I didn't understand it then, and only now do, but I latched onto that stability and wanted to do everything possible to maintain it. I became the good student, the "good" kid. This was relatively easy as a middle child with a complete fuck-up stepbrother, an eldest "golden child" that stepmother put a giant target on (probably because Dave so easily achieved everything my stepbrother couldn't, or didn't want to), and a little sister who was everything that little sisters are supposed to be - self-absorbed, a bit spoiled, charming by half, and a little hellion underneath. 

It was easy to float under the radar. I had a series of private rebellions throughout high school, but I was apparently clever enough to keep most under wraps, and during those earlier years, I was the self-contained, independent, self-reliant, untroubled kid who didn't ask for much and didn't expect much. Just having a sense of calm and security was probably enough for me, that I didn't want to bother anyone with my own adolescent insecurities and fears. My parents were always there for me when I needed them, but I don't recall ever needing them. Or admitting that I actually did. 

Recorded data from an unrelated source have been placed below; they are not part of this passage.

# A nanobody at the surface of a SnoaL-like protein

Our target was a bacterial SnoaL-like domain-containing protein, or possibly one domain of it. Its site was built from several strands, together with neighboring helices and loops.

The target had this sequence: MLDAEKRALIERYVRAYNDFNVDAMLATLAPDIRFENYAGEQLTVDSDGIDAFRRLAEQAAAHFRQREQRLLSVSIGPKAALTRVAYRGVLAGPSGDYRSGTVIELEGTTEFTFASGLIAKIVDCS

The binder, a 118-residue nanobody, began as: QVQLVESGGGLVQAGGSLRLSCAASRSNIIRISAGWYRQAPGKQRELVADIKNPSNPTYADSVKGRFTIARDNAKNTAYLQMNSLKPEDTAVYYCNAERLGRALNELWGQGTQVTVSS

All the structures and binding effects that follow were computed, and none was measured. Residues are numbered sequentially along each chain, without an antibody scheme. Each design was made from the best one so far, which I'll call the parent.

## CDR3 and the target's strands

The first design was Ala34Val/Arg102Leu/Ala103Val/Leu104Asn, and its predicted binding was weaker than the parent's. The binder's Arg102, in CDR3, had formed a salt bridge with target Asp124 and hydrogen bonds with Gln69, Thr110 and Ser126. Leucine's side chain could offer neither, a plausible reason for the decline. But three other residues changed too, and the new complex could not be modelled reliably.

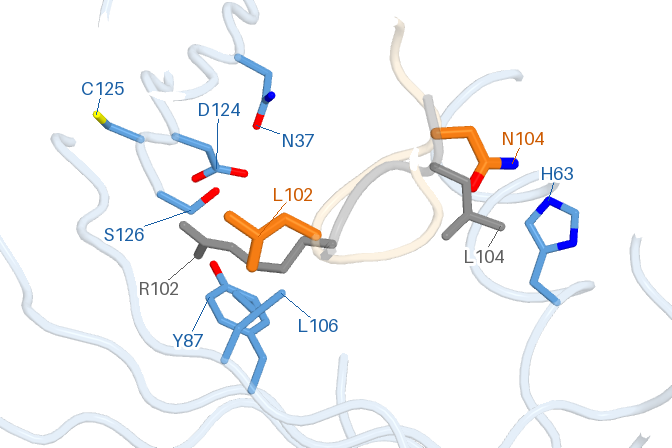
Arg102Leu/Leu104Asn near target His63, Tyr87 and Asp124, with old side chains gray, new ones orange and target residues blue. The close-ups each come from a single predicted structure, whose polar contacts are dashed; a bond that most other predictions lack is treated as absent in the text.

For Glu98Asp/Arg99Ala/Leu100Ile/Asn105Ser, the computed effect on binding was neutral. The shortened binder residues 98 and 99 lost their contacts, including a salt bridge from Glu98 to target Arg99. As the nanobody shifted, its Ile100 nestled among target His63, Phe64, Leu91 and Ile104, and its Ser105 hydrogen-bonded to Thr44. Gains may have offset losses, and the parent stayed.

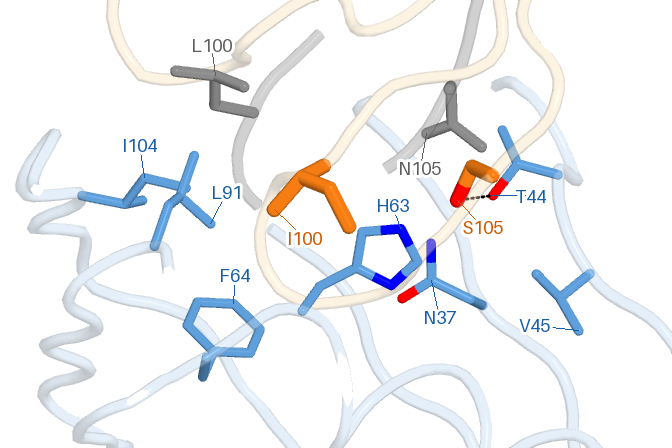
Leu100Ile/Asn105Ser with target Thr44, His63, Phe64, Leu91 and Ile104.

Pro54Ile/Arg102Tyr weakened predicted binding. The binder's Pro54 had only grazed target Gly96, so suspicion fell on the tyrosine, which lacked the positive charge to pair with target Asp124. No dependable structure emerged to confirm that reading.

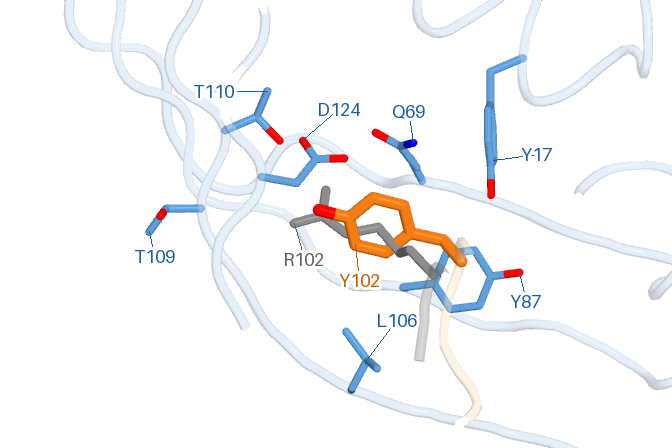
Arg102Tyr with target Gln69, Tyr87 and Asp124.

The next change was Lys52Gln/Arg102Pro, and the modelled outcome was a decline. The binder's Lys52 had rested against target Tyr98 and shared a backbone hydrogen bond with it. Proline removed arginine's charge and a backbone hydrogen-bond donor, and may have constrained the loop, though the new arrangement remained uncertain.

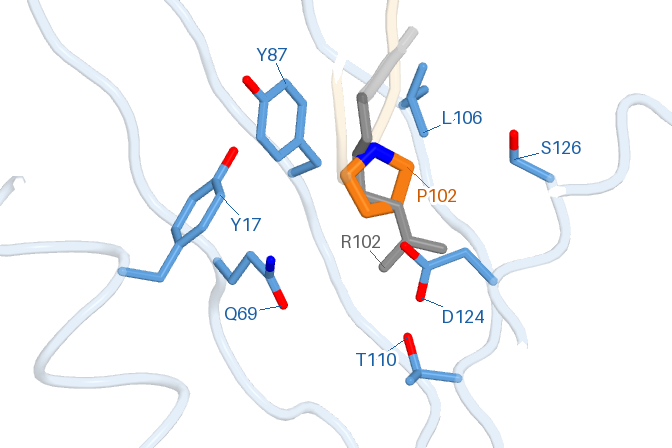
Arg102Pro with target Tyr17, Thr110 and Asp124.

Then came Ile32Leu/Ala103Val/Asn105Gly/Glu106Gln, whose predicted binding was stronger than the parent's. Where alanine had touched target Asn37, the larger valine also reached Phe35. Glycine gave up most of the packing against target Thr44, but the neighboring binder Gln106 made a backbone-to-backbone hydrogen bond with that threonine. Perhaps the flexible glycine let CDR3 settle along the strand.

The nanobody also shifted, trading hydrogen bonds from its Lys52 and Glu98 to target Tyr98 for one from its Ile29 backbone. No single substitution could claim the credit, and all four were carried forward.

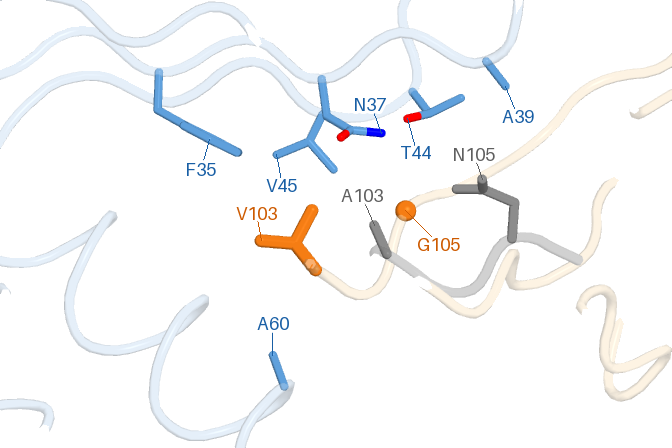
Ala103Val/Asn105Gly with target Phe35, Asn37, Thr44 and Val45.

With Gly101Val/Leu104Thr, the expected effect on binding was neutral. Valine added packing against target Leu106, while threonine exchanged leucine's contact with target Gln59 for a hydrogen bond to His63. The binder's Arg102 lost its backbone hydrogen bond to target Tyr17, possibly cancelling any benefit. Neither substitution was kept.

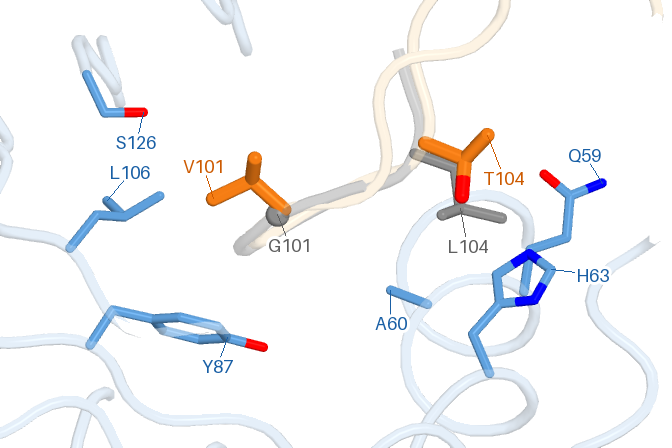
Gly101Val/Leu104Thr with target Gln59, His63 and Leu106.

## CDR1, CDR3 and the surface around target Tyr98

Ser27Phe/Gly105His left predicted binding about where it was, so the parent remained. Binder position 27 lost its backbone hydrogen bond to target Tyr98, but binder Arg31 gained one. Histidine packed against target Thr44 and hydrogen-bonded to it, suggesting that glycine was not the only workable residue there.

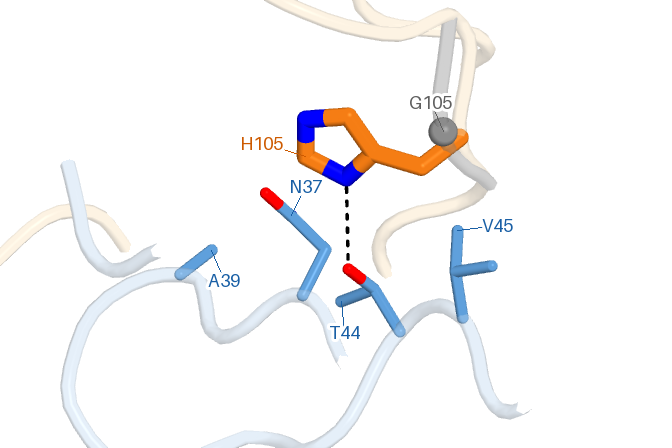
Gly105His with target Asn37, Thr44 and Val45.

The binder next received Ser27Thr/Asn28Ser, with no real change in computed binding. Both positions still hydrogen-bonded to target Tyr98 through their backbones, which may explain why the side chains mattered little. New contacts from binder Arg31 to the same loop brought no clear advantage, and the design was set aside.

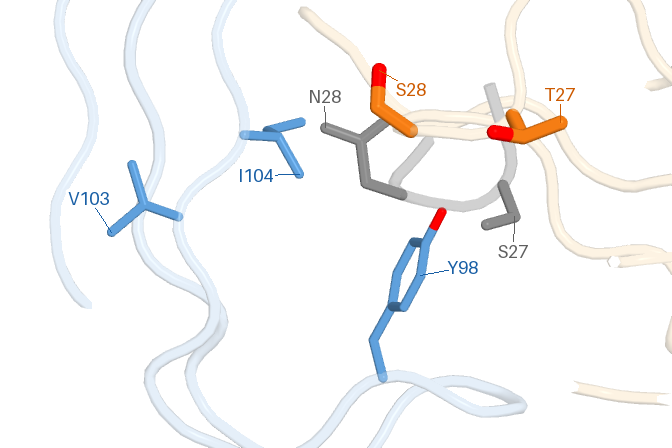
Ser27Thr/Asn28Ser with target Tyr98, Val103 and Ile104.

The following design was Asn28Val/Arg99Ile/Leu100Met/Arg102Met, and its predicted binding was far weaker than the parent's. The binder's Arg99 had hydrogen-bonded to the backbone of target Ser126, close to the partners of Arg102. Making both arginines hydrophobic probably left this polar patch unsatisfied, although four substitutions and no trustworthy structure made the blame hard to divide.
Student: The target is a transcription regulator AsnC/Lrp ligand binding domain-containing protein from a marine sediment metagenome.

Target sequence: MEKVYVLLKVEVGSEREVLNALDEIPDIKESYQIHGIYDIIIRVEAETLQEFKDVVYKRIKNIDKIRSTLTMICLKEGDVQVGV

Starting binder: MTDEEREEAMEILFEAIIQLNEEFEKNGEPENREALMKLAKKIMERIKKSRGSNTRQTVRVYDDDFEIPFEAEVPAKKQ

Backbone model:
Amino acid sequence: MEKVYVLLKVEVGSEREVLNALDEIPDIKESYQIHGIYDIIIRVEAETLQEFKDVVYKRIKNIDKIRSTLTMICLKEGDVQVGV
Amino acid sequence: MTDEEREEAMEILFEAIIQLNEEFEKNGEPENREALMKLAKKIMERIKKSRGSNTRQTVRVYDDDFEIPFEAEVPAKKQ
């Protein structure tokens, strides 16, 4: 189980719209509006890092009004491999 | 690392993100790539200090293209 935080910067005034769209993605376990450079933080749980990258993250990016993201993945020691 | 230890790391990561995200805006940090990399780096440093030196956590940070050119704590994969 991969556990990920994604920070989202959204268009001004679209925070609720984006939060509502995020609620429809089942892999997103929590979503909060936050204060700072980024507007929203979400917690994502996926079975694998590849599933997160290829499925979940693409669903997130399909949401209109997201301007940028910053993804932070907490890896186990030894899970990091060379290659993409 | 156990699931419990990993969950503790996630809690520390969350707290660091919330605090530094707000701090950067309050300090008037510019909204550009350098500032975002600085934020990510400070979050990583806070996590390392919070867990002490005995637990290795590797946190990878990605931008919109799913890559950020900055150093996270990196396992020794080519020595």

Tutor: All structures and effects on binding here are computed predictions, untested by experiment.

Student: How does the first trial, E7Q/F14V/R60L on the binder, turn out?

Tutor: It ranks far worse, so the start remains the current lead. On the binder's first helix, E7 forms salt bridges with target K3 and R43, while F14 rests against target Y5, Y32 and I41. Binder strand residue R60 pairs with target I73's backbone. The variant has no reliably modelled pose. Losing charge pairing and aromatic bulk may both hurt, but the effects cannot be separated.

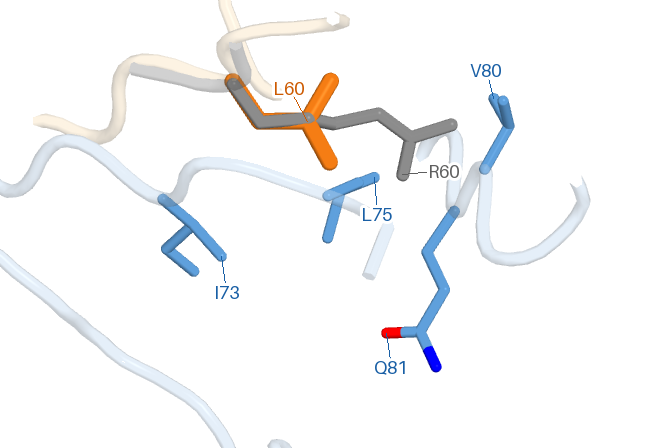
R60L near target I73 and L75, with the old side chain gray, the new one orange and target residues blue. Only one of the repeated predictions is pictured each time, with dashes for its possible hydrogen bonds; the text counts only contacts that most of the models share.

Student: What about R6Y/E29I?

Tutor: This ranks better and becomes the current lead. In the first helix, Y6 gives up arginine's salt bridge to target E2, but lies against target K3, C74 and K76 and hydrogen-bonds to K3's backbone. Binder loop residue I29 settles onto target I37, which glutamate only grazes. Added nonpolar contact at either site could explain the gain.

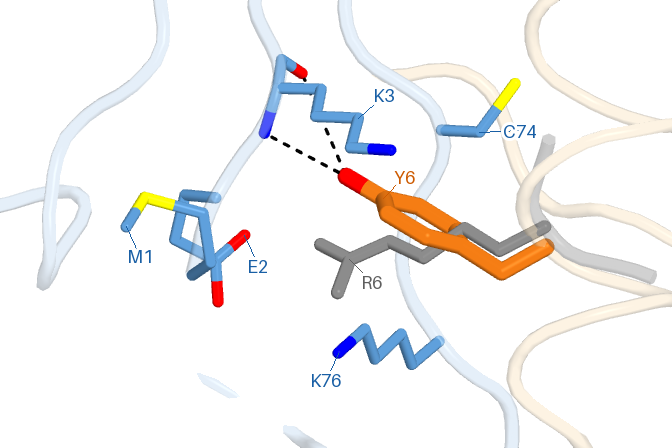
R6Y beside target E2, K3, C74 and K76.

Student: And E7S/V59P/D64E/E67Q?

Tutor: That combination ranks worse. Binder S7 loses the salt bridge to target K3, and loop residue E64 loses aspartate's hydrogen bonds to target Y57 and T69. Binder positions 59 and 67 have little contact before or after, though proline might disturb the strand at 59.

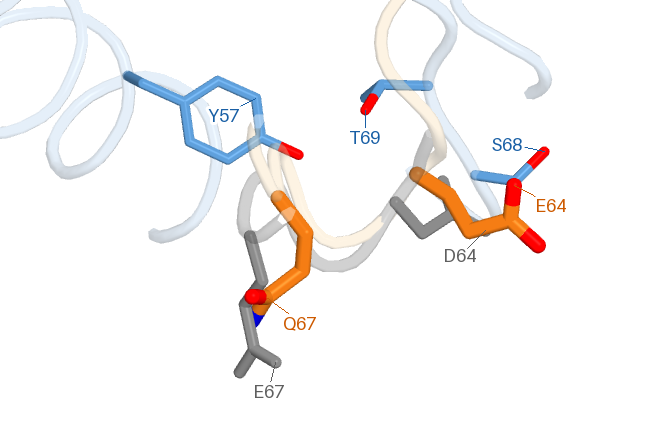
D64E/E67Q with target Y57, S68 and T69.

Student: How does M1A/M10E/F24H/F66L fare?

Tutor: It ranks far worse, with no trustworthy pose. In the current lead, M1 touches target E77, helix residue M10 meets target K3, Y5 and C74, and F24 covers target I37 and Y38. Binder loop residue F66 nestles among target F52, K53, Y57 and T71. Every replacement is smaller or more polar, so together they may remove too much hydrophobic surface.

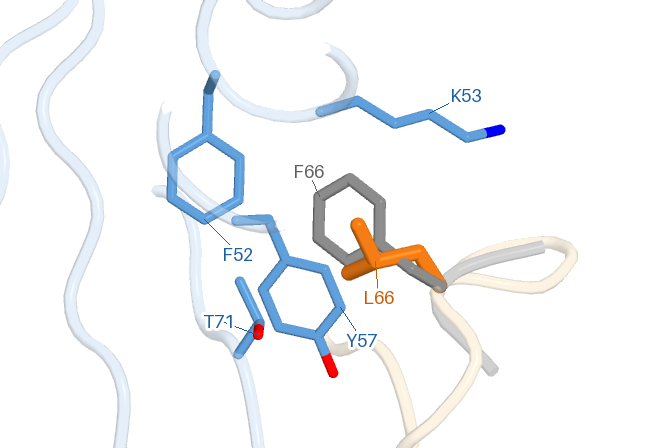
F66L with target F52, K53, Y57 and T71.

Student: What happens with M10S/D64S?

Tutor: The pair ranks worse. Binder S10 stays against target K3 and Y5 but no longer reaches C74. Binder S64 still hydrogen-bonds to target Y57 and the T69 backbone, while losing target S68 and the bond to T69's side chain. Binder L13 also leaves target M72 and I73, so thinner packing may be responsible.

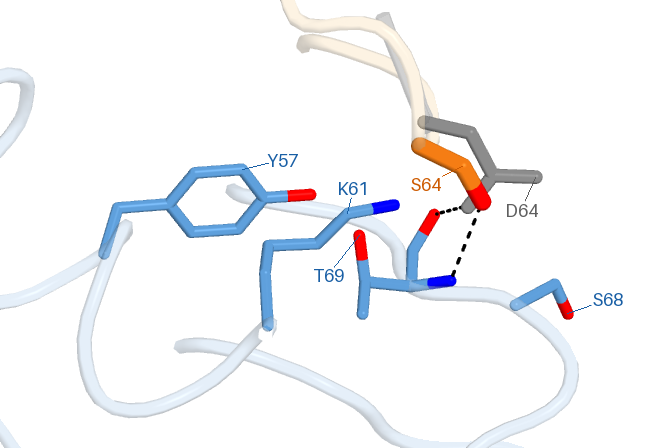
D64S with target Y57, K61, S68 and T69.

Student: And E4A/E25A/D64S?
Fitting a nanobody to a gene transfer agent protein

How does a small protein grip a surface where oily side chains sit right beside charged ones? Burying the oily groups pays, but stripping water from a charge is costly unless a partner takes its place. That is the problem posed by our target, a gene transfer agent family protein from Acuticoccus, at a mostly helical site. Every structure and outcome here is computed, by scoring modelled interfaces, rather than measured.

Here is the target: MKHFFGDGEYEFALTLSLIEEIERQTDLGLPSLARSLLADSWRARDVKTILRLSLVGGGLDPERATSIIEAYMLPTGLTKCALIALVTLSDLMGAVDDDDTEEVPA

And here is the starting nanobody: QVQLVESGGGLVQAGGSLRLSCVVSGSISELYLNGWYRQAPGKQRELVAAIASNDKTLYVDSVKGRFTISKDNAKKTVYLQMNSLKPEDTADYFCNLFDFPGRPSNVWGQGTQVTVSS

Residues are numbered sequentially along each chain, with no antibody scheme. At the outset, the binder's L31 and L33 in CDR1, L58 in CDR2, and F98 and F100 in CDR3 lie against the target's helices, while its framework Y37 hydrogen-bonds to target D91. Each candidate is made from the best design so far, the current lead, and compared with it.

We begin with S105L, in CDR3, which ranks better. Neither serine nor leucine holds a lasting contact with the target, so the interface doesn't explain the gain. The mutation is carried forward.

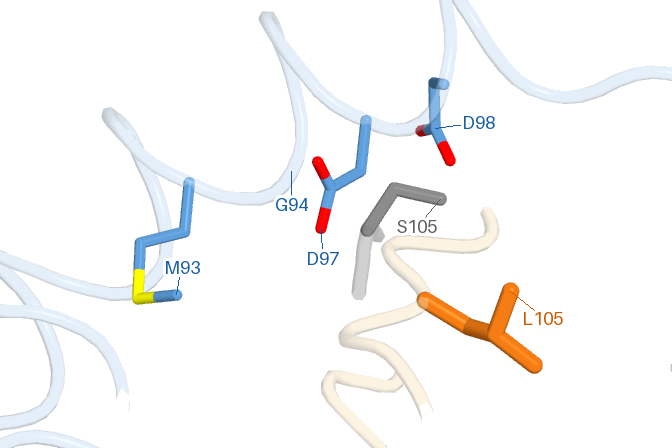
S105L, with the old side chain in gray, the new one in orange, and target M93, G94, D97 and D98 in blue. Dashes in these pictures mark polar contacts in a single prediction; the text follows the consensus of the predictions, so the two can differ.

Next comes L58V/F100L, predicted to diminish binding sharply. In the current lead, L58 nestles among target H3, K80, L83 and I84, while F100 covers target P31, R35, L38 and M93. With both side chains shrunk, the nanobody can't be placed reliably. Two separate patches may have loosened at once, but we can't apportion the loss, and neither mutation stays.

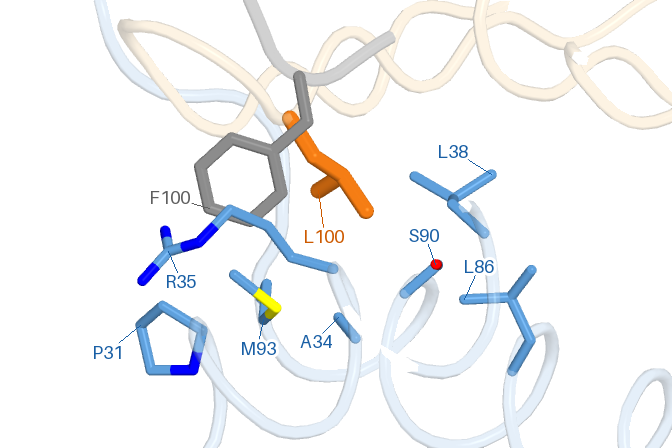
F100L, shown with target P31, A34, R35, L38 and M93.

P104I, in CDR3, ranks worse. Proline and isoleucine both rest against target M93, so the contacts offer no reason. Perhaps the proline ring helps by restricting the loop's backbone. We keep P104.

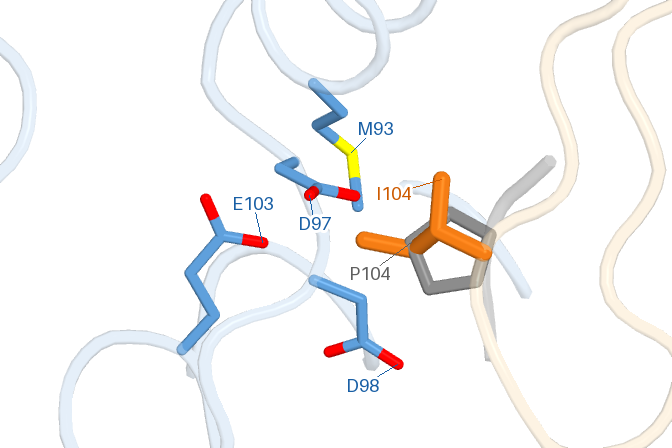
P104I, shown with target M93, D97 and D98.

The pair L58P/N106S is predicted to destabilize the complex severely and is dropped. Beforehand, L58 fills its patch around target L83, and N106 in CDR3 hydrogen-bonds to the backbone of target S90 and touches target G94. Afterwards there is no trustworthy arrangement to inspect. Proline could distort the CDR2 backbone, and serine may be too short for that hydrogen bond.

I learned to control my own world, because if someone else controlled it, it may spin out of control. Deep down, I learned to fear uncertainty and constant change. This became ingrained in me, and something I'm learning to - and desperately want to - roll back, layer by layer, piece by piece. To find a middle ground that's more flexible, more emotionally sustainable. I wish I knew that about myself years ago. 

I never held my mother's sickness against her. I don't say this to sound holier-than-thou, but rather, I always wanted to appreciate what she did give to me in our short time together - intelligence, creativity, an affinity for storytelling. And her death definitely helped build that self-reliance and independent streak that I don't think I would've found otherwise (her dying made me not want to rely on my stepmother if at all possible, because there was probably a subconscious fear that getting attached could mean losing another parent). 

But that said, I also need to own up to the fact that my mother's chaos also caused one of the least favorite parts of myself. My apprehension over change played a not insignificant role in the collapse of my marriage, because deep down, I just need to know that things are going to be okay. Mothers tell you that. And then I didn't have a mother. And for the brief time I did have a biological mother, I had one for whom nothing was ever okay. Having a wife for whom things were so rarely okay probably instigated reactions and emotions that I couldn't have possibly understood in the moment.

Rosemary gave me many gifts, but that's one I wish I could've politely declined. But no parent wants to pass their damages and issues to their children, and there's no way she could've known. In fact, part of me believes that she may have felt she needed to die in order to free Dave and I from her chaos. Which was, in its own way, a gift. A gift of grace wrapped in barbed wire. 

So St. Patty's day is a day of green beer to go with your eggs and ham. What the hell is it supposed to celebrate, anyway? Hell if I know. I have never felt any urge to blow the doors off this holiday. I'll leave that to other people. At the same time, I rarely feel morose on this anniversary, and most years have little reaction to it other than a private mental note ("Oh, yes, that happened today, didn't it?"). Though this year may be a little different. 

So 29 years later, wherever my mother is, I hope she has the peace she deserves. And if she's still hovering around, unsettled because of whatever damage she may have done to her sons, I would like her to know that, on the whole, we turned out pretty much fine.